In the copy you make, include no pictures, and transcribe every record exactly.

Segment Start: Information provided

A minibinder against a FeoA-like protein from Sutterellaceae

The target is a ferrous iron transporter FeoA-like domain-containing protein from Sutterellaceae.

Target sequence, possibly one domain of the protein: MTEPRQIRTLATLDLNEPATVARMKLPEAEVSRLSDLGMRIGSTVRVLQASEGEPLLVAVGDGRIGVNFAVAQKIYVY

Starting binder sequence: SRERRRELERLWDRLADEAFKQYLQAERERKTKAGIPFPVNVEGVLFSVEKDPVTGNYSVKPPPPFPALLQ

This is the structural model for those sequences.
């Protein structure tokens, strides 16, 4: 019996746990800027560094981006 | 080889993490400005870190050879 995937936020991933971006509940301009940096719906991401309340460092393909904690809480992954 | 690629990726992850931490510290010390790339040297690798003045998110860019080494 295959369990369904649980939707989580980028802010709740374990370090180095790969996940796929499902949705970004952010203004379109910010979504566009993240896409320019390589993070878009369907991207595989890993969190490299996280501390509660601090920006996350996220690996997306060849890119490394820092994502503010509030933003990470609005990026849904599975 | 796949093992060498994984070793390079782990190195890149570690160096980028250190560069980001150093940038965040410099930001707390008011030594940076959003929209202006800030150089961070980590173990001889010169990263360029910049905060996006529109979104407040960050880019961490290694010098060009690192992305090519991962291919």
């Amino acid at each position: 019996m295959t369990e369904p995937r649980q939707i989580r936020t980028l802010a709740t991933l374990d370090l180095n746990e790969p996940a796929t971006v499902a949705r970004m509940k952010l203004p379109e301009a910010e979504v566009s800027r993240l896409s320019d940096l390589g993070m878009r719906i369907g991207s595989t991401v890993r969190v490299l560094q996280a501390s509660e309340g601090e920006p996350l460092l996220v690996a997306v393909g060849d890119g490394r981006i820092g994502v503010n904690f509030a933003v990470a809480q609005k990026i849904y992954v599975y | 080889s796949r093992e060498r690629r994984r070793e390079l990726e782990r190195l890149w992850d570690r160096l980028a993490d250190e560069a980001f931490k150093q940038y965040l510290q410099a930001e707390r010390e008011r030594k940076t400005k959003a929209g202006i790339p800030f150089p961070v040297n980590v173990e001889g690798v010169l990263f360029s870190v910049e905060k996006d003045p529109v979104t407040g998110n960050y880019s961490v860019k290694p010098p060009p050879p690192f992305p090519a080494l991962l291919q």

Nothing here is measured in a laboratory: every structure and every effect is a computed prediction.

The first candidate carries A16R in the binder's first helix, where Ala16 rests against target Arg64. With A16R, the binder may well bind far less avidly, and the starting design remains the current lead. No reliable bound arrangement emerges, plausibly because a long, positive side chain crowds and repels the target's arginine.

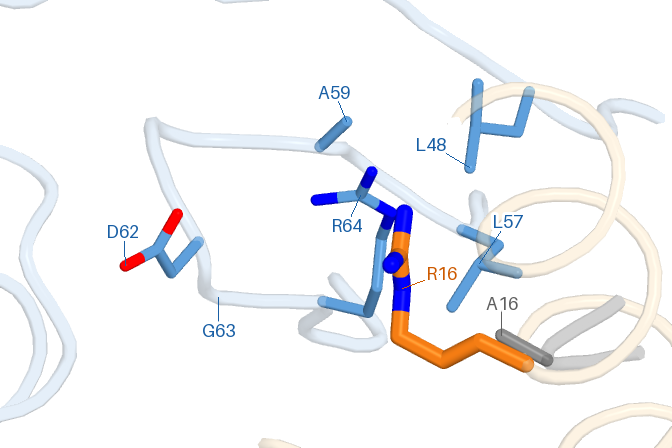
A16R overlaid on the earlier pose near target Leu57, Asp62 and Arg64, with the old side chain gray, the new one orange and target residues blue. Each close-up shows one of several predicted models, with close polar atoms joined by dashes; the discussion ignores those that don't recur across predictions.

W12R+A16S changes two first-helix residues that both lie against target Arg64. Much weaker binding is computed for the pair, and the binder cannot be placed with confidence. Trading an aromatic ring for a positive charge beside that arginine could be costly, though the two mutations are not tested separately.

Segment End: Information provided

Response to this exercise
A minibinder against a FeoA-like protein from Sutterellaceae

The target is a ferrous iron transporter FeoA-like domain-containing protein from Sutterellaceae.

Target sequence, possibly one domain of the protein: MTEPRQIRTLATLDLNEPATVARMKLPEAEVSRLSDLGMRIGSTVRVLQASEGEPLLVAVGDGRIGVNFAVAQKIYVY

Starting binder sequence: SRERRRELERLWDRLADEAFKQYLQAERERKTKAGIPFPVNVEGVLFSVEKDPVTGNYSVKPPPPFPALLQ

This is the structural model for those sequences.
């Protein structure tokens, strides 16, 4: 019996746990800027560094981006 | 080889993490400005870190050879 995937936020991933971006509940301009940096719906991401309340460092393909904690809480992954 | 690629990726992850931490510290010390790339040297690798003045998110860019080494 295959369990369904649980939707989580980028802010709740374990370090180095790969996940796929499902949705970004952010203004379109910010979504566009993240896409320019390589993070878009369907991207595989890993969190490299996280501390509660601090920006996350996220690996997306060849890119490394820092994502503010509030933003990470609005990026849904599975 | 796949093992060498994984070793390079782990190195890149570690160096980028250190560069980001150093940038965040410099930001707390008011030594940076959003929209202006800030150089961070980590173990001889010169990263360029910049905060996006529109979104407040960050880019961490290694010098060009690192992305090519991962291919």
């Amino acid at each position: 019996m295959t369990e369904p995937r649980q939707i989580r936020t980028l802010a709740t991933l374990d370090l180095n746990e790969p996940a796929t971006v499902a949705r970004m509940k952010l203004p379109e301009a910010e979504v566009s800027r993240l896409s320019d940096l390589g993070m878009r719906i369907g991207s595989t991401v890993r969190v490299l560094q996280a501390s509660e309340g601090e920006p996350l460092l996220v690996a997306v393909g060849d890119g490394r981006i820092g994502v503010n904690f509030a933003v990470a809480q609005k990026i849904y992954v599975y | 080889s796949r093992e060498r690629r994984r070793e390079l990726e782990r190195l890149w992850d570690r160096l980028a993490d250190e560069a980001f931490k150093q940038y965040l510290q410099a930001e707390r010390e008011r030594k940076t400005k959003a929209g202006i790339p800030f150089p961070v040297n980590v173990e001889g690798v010169l990263f360029s870190v910049e905060k996006d003045p529109v979104t407040g998110n960050y880019s961490v860019k290694p010098p060009p050879p690192f992305p090519a080494l991962l291919q």

Nothing here is measured in a laboratory: every structure and every effect is a computed prediction.

The first candidate carries A16R in the binder's first helix, where Ala16 rests against target Arg64. With A16R, the binder may well bind far less avidly, and the starting design remains the current lead. No reliable bound arrangement emerges, plausibly because a long, positive side chain crowds and repels the target's arginine.

A16R overlaid on the earlier pose near target Leu57, Asp62 and Arg64, with the old side chain gray, the new one orange and target residues blue. Each close-up shows one of several predicted models, with close polar atoms joined by dashes; the discussion ignores those that don't recur across predictions.

W12R+A16S changes two first-helix residues that both lie against target Arg64. Much weaker binding is computed for the pair, and the binder cannot be placed with confidence. Trading an aromatic ring for a positive charge beside that arginine could be costly, though the two mutations are not tested separately.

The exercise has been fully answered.